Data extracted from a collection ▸
__________
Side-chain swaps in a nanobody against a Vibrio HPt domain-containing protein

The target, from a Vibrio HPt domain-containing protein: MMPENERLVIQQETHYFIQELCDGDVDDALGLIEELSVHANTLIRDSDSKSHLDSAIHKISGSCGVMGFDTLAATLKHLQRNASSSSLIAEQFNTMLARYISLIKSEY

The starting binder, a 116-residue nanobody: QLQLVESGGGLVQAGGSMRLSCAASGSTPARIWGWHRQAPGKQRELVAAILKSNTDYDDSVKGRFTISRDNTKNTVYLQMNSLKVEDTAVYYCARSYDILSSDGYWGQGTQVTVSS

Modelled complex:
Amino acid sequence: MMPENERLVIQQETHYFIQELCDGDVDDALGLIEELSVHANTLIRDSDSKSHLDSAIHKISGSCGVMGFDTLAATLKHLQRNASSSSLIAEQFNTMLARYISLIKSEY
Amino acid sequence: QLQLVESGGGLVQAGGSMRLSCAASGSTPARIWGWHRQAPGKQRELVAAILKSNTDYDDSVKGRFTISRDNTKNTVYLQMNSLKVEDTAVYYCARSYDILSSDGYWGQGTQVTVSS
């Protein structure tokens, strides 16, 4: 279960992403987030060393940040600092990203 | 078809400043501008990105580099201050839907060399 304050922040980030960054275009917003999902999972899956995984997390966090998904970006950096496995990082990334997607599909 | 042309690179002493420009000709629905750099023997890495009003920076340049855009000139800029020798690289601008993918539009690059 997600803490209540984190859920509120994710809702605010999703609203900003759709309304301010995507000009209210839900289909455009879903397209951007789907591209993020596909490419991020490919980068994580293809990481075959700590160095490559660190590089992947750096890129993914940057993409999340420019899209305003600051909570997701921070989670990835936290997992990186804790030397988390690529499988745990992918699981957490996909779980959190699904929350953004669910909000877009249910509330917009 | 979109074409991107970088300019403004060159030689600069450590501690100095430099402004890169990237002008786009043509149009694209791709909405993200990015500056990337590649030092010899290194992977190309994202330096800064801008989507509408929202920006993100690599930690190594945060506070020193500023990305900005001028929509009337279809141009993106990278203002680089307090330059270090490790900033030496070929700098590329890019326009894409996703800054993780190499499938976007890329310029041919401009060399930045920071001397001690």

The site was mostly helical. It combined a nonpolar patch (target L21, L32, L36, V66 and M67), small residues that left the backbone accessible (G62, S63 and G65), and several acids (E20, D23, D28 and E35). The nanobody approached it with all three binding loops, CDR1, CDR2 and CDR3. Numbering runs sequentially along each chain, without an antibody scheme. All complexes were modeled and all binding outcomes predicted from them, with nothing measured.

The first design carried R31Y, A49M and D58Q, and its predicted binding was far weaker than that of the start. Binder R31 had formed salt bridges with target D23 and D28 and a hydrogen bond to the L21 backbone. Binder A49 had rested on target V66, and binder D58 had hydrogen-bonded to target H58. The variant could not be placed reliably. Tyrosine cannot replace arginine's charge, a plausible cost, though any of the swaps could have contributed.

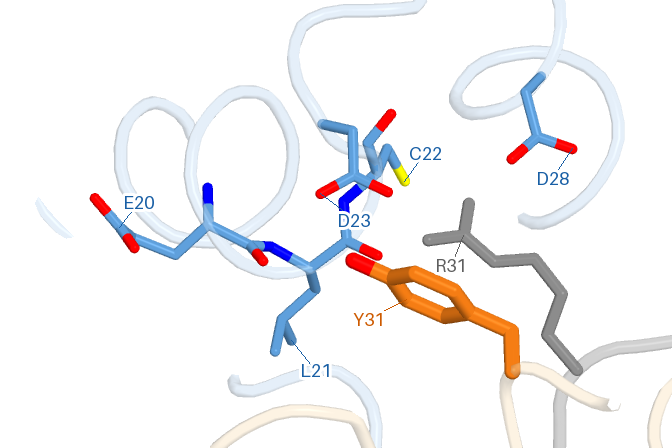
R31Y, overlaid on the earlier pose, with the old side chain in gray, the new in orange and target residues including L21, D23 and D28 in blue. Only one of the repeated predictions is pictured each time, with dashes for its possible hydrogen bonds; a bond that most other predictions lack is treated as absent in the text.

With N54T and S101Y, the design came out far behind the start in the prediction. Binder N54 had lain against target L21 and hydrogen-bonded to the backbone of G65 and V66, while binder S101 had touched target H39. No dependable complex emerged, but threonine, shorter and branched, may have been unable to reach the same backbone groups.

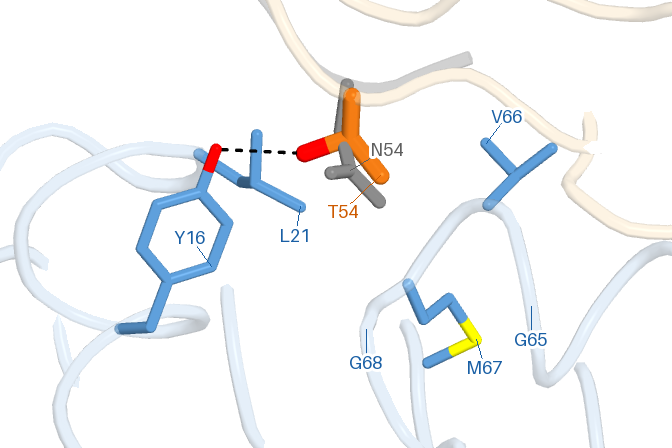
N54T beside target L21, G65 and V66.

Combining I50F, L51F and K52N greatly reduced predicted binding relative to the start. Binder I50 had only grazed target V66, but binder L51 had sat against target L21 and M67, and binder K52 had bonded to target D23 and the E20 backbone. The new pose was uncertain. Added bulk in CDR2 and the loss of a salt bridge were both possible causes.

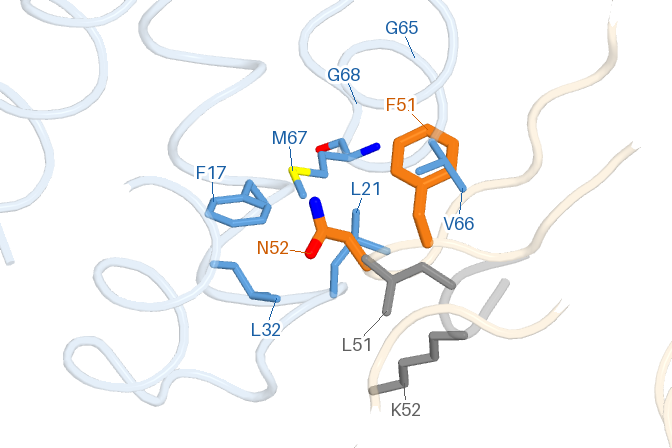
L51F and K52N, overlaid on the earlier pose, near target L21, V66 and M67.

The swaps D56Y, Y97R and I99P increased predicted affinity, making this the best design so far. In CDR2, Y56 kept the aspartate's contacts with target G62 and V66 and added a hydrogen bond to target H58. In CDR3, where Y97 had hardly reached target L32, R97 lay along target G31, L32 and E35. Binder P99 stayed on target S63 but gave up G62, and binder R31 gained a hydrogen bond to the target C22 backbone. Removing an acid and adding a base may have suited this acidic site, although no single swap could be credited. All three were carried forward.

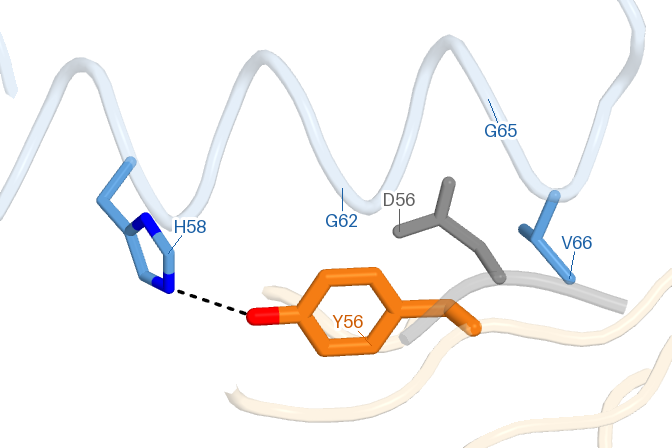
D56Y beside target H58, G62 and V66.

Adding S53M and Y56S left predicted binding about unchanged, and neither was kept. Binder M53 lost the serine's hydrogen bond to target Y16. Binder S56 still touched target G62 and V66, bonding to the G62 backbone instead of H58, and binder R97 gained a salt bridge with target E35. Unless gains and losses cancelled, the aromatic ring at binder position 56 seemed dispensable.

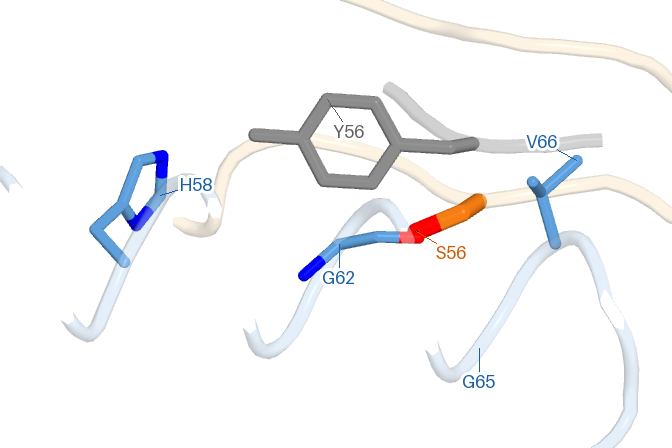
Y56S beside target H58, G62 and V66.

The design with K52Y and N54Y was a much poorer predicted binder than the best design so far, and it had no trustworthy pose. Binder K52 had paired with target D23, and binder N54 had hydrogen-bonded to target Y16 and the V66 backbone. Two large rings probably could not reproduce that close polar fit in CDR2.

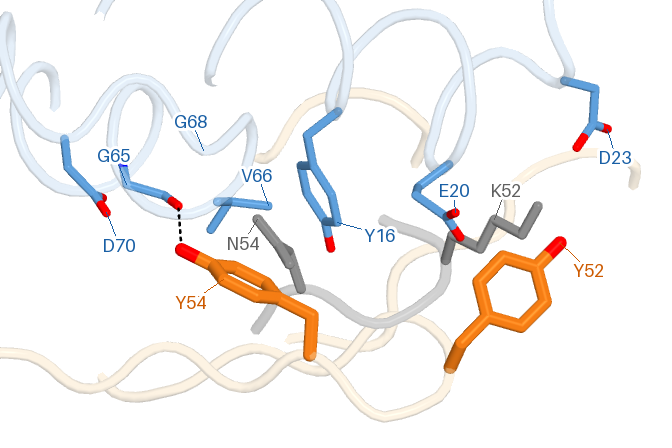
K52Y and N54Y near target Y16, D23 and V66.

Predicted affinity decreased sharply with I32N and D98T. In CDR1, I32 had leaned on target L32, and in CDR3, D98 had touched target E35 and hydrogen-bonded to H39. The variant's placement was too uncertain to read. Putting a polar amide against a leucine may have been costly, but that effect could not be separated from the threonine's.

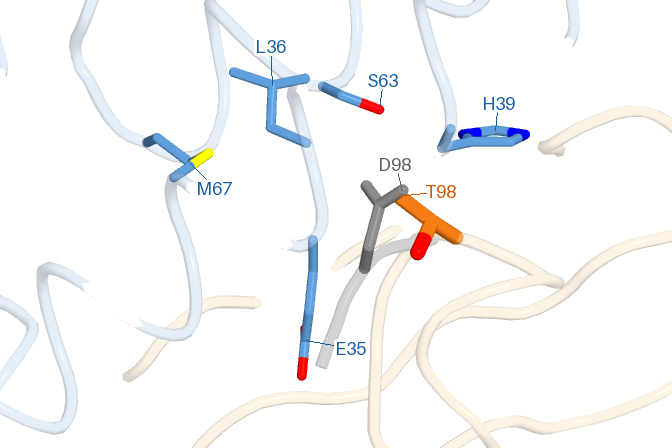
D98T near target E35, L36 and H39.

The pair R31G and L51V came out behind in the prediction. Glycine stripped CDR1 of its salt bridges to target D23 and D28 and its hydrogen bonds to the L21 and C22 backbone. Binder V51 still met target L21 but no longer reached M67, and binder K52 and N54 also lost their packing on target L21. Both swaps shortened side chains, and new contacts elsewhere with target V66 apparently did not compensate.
__________
BRIEF ▸
Only lines with the word "beside" count here; copy every one from the records.

OUTPUT ▸
N54T beside target L21, G65 and V66.
D56Y beside target H58, G62 and V66.
Y56S beside target H58, G62 and V66.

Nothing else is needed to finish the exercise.